Начало марта 1969 года:
«Натуленька, здравствуй. Получил твое письмо от 10 февраля. Очень расстроился, очень. Даже трудно описать как. Но уже прошло некоторое время, я успокоился и могу писать. Давай во всем разберемся по порядку.Я уезжал на год. Год – большой срок, и насколько он велик, я понял по-настоящему лишь здесь. Но тогда мы решили: я поеду, потому что мы уже не дети, мы уже семья, хоть и совсем маленькая, но семья, и нам, а прежде всего мне, нужно думать о будущем. Разве тебе нравилось, как я бездельничал неделями? От безделья я был и раздражительным, и грубым… да что там говорить. Представилась возможность: 1) выучить языки; 2) изучить интереснейшую страну; 3) заслужить, в конце концов, уважение людей, не через Папу, а самому, своей работой.
Может быть, не в этом счастье? Но ведь мы с тобой отучились пять лет в МГИМО, отдали, в конечном счете, немало сил, здоровья, чтобы выучиться. И теперь пора думать о будущем. Можно быть и мясником, не оставлять тебя ни на минуту и неплохо жить. Но для этого ли мы учились? Нет, конечно.
Поэтому мы с тобой и решили, что придется на год расстаться. Ведь кончаю я МГИМО, попадаю прямым ходом в МВТ – и все. 120 рублей, работа далекая от того, чтобы быть интересной. А другие, не лучше, не хуже нас… ну, в общем, ты все это, конечно, понимаешь.
Приехал я сюда. Нам сказали, что есть возможность провести каникулы в Москве этой зимой. Сказали ребята, а торгпред заявил: «Нет!». Но я знал, что в январе должен приехать посол и надеялся на то, что упрошу его.

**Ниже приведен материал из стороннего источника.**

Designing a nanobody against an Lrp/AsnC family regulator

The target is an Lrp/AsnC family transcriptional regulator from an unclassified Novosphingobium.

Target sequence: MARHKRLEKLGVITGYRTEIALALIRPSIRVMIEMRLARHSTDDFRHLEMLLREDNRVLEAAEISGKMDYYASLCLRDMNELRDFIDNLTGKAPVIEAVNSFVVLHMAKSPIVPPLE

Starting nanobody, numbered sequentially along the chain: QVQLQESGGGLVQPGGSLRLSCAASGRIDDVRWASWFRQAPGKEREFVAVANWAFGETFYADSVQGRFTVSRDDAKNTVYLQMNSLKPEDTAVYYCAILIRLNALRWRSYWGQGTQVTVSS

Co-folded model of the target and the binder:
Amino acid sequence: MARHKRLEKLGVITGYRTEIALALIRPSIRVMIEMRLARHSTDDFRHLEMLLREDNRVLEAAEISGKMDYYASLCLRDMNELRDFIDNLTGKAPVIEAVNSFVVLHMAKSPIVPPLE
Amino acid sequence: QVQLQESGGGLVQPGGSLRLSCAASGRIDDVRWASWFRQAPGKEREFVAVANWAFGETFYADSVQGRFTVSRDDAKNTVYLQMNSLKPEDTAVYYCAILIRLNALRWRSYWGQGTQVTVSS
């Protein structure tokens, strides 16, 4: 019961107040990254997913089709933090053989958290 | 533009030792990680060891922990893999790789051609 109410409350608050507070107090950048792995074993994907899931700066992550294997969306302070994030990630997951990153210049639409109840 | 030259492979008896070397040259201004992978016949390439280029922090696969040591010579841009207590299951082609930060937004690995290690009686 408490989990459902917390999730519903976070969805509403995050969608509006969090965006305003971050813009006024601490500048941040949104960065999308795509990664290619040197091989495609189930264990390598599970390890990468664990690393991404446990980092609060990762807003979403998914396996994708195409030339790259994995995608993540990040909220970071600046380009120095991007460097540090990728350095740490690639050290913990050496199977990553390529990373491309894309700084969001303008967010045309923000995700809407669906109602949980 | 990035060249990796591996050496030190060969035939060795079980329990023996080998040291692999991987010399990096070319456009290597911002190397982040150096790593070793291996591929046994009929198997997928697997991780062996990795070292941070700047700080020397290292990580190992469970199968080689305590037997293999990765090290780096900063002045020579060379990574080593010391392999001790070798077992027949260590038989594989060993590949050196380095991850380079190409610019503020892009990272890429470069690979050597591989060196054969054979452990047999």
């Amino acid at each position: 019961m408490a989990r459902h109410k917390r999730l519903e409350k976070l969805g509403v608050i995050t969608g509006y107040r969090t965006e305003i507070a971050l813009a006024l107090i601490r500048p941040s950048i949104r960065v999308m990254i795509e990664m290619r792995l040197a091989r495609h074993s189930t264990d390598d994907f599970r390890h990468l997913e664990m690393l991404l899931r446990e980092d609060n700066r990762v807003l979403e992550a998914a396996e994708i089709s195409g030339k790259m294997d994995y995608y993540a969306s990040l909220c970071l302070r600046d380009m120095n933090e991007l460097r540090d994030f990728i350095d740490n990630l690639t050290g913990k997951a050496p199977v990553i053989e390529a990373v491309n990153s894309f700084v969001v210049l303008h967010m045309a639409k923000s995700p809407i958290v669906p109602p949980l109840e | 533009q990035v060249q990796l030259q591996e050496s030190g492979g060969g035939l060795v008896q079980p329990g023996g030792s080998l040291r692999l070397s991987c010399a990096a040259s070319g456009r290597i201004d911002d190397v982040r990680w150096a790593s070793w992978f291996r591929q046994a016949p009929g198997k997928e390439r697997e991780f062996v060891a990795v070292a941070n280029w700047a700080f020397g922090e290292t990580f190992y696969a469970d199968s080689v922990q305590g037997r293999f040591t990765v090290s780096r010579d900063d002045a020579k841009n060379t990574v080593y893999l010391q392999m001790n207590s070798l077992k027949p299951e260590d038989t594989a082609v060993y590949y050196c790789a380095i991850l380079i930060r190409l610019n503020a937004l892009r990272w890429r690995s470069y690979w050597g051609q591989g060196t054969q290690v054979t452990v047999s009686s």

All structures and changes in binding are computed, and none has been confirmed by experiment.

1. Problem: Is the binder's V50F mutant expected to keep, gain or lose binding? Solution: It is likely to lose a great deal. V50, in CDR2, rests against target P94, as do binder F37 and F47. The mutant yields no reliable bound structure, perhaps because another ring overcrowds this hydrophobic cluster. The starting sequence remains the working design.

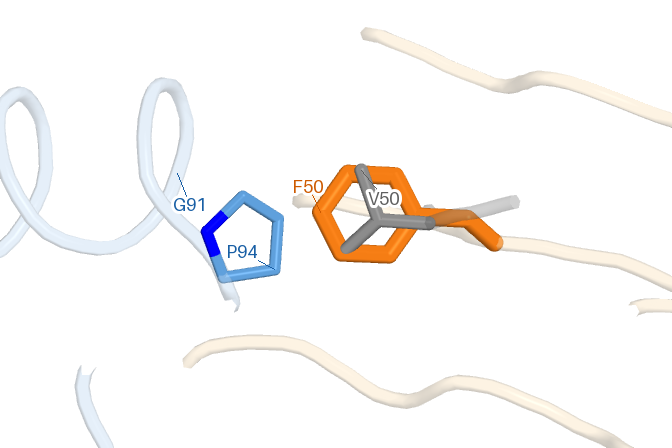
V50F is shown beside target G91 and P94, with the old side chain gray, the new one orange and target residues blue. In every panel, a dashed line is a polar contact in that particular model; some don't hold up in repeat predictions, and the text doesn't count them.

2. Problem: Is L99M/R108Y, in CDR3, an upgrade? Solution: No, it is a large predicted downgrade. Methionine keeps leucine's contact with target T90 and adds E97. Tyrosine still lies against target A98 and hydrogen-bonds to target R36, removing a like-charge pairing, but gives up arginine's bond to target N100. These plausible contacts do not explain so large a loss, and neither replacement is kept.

Пойми мое состояние: отношения с ребятами вначале сложились неудачно, с языком не выходило, материалов для диплома найти не мог – состояние было ужасное. Я переживал и буквально жаждал удрать домой. Но шансов было мало. Что же я мог писать? Может, приеду, может, нет. Чтобы и тебя нервировать? Я не хотел этого делать. А перспектива остаться на год была вполне реальной, и я со страхом думал об этом сроке. И писал об этом.